### Instructions to follow
List the lines of this listing that hold the word "loses".

### Given data
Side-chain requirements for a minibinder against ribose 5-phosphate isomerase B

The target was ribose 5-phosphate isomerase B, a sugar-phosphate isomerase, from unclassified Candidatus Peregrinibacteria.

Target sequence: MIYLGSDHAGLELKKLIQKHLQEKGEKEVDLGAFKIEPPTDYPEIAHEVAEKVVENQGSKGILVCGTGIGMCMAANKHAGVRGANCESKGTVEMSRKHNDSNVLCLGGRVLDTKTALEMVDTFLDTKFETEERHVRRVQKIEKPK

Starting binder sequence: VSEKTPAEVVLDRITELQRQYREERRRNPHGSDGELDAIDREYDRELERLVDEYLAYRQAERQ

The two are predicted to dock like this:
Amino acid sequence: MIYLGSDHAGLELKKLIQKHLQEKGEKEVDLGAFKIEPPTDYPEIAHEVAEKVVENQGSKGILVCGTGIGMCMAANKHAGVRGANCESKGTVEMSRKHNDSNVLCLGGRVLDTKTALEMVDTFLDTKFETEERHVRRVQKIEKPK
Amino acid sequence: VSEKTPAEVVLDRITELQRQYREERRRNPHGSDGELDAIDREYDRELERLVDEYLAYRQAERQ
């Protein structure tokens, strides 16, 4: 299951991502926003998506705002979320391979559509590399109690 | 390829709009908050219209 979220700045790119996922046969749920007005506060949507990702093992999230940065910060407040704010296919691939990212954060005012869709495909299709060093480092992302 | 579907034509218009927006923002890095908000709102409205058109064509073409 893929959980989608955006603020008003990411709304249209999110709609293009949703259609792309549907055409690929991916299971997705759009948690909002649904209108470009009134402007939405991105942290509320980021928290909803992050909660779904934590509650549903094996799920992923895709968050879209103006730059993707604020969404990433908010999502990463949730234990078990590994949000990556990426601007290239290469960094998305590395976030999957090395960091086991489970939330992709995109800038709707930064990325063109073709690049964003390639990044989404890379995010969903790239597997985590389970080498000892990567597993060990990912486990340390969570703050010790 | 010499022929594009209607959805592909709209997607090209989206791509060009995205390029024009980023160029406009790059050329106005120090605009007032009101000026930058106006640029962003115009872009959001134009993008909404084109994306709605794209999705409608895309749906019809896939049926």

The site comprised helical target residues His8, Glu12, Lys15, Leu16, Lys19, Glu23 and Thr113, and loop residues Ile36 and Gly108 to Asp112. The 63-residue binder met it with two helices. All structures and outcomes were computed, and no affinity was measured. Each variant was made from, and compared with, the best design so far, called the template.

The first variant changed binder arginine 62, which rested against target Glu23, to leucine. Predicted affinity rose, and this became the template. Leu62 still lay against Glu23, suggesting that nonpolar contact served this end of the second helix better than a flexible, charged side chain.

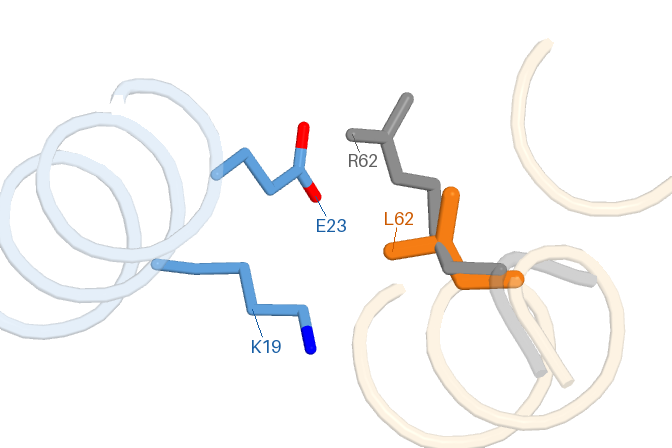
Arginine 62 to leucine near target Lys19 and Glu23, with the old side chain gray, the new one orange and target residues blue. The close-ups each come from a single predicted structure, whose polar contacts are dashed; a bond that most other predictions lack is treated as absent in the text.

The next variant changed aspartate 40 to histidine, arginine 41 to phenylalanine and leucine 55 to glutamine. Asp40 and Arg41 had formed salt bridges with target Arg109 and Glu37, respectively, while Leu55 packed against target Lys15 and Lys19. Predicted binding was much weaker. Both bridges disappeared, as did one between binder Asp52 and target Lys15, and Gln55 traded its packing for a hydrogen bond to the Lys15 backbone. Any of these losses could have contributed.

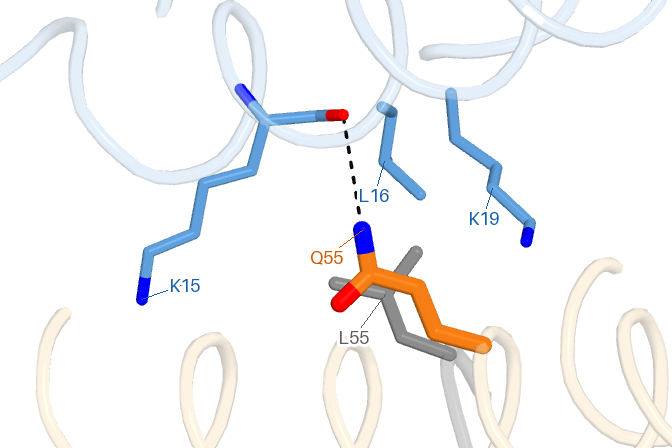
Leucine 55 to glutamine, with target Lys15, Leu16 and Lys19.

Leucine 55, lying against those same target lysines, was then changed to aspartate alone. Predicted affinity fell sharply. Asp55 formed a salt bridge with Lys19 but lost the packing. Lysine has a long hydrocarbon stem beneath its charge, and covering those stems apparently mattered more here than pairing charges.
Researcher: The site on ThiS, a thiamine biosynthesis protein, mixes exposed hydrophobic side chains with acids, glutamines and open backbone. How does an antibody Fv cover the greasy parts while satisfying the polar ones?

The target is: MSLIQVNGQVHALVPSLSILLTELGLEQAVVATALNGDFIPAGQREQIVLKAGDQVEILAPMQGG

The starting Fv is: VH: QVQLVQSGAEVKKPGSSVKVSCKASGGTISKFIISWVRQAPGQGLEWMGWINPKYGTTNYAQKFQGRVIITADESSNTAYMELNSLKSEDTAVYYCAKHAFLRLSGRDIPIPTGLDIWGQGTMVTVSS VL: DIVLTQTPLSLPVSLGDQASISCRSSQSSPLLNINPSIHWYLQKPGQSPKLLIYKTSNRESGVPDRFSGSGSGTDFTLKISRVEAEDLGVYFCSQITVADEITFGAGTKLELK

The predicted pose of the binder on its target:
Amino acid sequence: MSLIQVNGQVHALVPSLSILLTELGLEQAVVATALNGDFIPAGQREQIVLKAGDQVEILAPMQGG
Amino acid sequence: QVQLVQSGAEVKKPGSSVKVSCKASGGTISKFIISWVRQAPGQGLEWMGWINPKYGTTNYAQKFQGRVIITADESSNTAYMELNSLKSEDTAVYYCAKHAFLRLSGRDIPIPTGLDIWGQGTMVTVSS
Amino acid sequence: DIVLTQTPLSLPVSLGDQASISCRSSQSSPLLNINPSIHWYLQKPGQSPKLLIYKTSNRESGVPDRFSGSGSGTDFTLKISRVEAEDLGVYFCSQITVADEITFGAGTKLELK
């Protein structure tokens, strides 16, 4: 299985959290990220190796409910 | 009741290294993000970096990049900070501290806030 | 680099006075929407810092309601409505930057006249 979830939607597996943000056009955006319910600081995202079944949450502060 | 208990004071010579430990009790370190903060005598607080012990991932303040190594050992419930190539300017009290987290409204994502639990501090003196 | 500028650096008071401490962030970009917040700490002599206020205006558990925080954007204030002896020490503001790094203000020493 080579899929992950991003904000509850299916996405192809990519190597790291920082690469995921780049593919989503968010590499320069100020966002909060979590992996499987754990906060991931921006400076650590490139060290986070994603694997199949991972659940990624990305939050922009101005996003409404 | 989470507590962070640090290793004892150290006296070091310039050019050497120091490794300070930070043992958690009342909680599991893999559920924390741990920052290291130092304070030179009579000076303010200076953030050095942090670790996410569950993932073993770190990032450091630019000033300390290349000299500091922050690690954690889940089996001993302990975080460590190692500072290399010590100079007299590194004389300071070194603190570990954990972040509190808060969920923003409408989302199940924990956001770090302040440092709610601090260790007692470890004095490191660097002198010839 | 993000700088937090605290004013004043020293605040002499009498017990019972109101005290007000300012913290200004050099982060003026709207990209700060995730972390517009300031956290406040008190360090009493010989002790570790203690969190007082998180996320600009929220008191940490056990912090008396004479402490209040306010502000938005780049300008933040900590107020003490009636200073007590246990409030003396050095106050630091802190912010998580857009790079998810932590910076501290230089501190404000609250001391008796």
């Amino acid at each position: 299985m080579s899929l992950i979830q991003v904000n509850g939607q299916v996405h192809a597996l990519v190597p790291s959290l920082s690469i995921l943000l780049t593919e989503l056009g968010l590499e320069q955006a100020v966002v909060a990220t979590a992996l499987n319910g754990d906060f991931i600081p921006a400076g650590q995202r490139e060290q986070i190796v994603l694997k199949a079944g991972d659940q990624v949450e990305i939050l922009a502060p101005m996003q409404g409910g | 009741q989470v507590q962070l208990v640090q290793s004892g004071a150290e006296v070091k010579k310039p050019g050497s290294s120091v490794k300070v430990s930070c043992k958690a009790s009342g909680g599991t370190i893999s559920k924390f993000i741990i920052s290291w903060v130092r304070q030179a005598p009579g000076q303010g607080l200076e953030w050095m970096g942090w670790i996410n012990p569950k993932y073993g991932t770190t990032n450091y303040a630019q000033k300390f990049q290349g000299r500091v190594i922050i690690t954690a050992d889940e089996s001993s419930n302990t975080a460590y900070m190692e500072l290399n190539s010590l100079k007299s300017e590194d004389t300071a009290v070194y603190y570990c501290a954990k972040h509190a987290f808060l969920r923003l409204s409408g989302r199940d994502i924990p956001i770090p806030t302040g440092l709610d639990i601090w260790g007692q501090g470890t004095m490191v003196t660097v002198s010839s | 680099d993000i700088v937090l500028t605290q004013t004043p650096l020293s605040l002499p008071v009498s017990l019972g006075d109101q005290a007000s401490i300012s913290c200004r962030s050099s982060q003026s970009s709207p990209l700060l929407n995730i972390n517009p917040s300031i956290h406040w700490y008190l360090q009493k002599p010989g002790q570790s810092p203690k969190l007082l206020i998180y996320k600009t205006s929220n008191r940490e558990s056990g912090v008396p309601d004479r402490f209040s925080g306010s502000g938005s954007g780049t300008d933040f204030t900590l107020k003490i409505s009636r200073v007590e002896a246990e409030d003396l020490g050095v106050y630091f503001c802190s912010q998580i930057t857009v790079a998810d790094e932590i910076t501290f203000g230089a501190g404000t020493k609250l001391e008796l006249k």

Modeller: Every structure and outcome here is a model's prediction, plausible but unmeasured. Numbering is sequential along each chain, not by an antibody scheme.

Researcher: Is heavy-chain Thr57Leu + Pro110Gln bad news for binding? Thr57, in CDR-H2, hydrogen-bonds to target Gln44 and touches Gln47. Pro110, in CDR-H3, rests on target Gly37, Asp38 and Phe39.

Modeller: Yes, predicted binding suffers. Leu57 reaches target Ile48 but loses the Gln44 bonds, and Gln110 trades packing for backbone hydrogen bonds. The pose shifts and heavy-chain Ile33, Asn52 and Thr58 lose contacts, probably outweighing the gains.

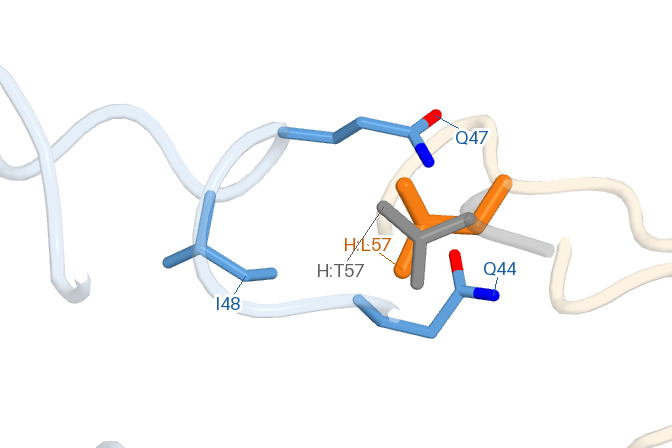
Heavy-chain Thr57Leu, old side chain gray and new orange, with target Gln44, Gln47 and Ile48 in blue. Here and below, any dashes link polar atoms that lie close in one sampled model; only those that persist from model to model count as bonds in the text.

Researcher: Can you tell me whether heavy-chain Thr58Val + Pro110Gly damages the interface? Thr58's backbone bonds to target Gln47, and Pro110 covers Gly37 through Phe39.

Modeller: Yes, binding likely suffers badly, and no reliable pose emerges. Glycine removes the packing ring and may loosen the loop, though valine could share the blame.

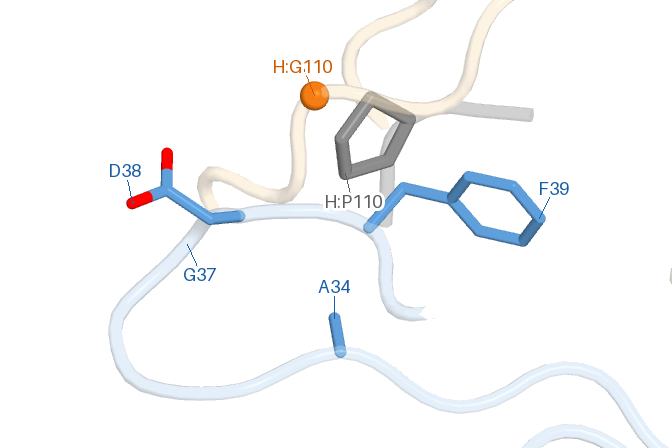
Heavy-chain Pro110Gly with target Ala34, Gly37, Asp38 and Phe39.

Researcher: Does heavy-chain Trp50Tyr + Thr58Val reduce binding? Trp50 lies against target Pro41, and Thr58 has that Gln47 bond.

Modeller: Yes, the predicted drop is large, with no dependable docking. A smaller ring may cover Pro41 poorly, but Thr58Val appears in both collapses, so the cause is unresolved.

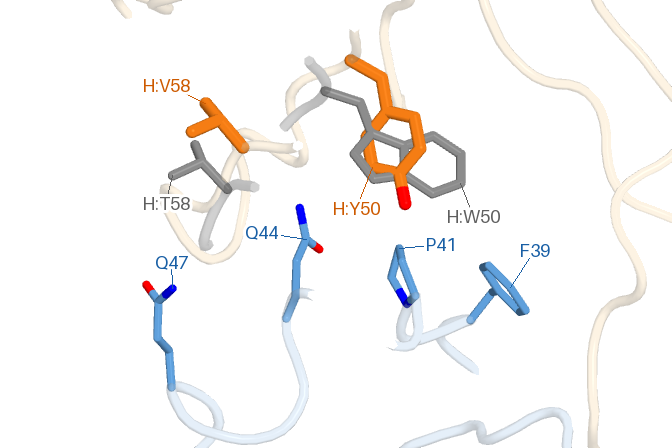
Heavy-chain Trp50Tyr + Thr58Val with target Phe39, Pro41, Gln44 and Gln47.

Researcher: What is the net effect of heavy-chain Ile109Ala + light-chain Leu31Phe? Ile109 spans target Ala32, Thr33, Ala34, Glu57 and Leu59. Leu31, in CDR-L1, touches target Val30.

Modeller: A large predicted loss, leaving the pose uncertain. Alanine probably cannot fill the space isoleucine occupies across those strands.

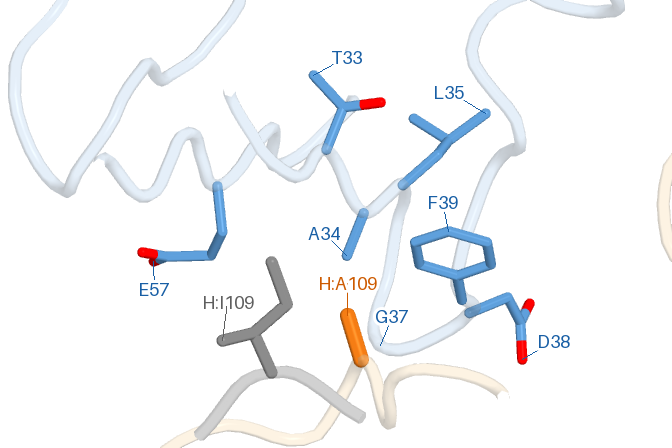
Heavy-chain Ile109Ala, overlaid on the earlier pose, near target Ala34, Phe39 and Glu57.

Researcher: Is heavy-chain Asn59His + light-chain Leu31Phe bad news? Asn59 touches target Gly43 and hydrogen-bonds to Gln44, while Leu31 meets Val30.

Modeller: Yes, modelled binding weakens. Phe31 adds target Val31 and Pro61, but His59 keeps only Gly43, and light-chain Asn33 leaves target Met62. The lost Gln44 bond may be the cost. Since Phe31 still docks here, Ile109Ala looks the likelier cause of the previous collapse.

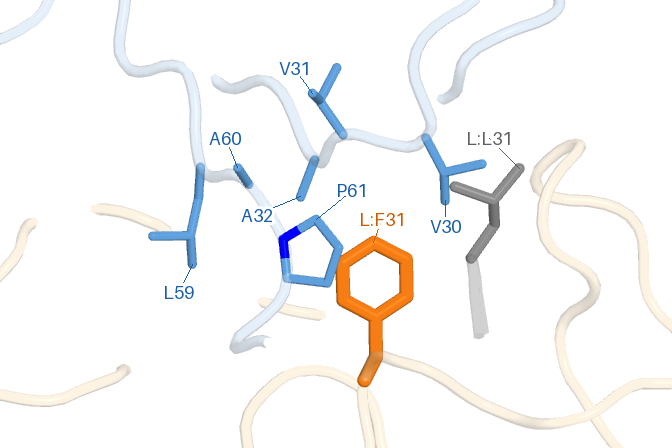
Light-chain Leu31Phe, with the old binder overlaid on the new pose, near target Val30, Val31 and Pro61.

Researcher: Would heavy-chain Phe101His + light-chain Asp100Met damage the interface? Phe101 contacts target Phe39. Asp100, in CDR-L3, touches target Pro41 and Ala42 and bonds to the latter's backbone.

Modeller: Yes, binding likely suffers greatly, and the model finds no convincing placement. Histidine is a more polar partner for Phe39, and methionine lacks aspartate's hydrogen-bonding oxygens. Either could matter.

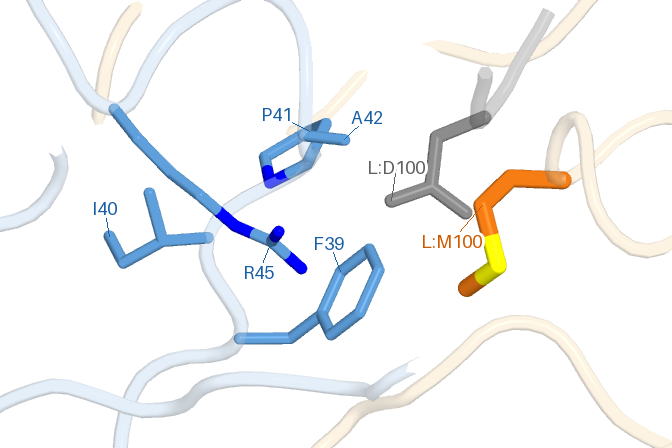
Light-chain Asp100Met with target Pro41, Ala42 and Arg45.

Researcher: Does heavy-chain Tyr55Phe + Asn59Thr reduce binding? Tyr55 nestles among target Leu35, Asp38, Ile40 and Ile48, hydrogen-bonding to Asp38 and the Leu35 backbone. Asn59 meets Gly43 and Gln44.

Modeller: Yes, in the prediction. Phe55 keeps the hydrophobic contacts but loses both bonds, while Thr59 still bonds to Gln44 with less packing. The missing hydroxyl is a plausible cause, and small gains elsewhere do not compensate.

### Task solution
Modeller: Yes, predicted binding suffers. Leu57 reaches target Ile48 but loses the Gln44 bonds, and Gln110 trades packing for backbone hydrogen bonds. The pose shifts and heavy-chain Ile33, Asn52 and Thr58 lose contacts, probably outweighing the gains.
Modeller: Yes, in the prediction. Phe55 keeps the hydrophobic contacts but loses both bonds, while Thr59 still bonds to Gln44 with less packing. The missing hydroxyl is a plausible cause, and small gains elsewhere do not compensate.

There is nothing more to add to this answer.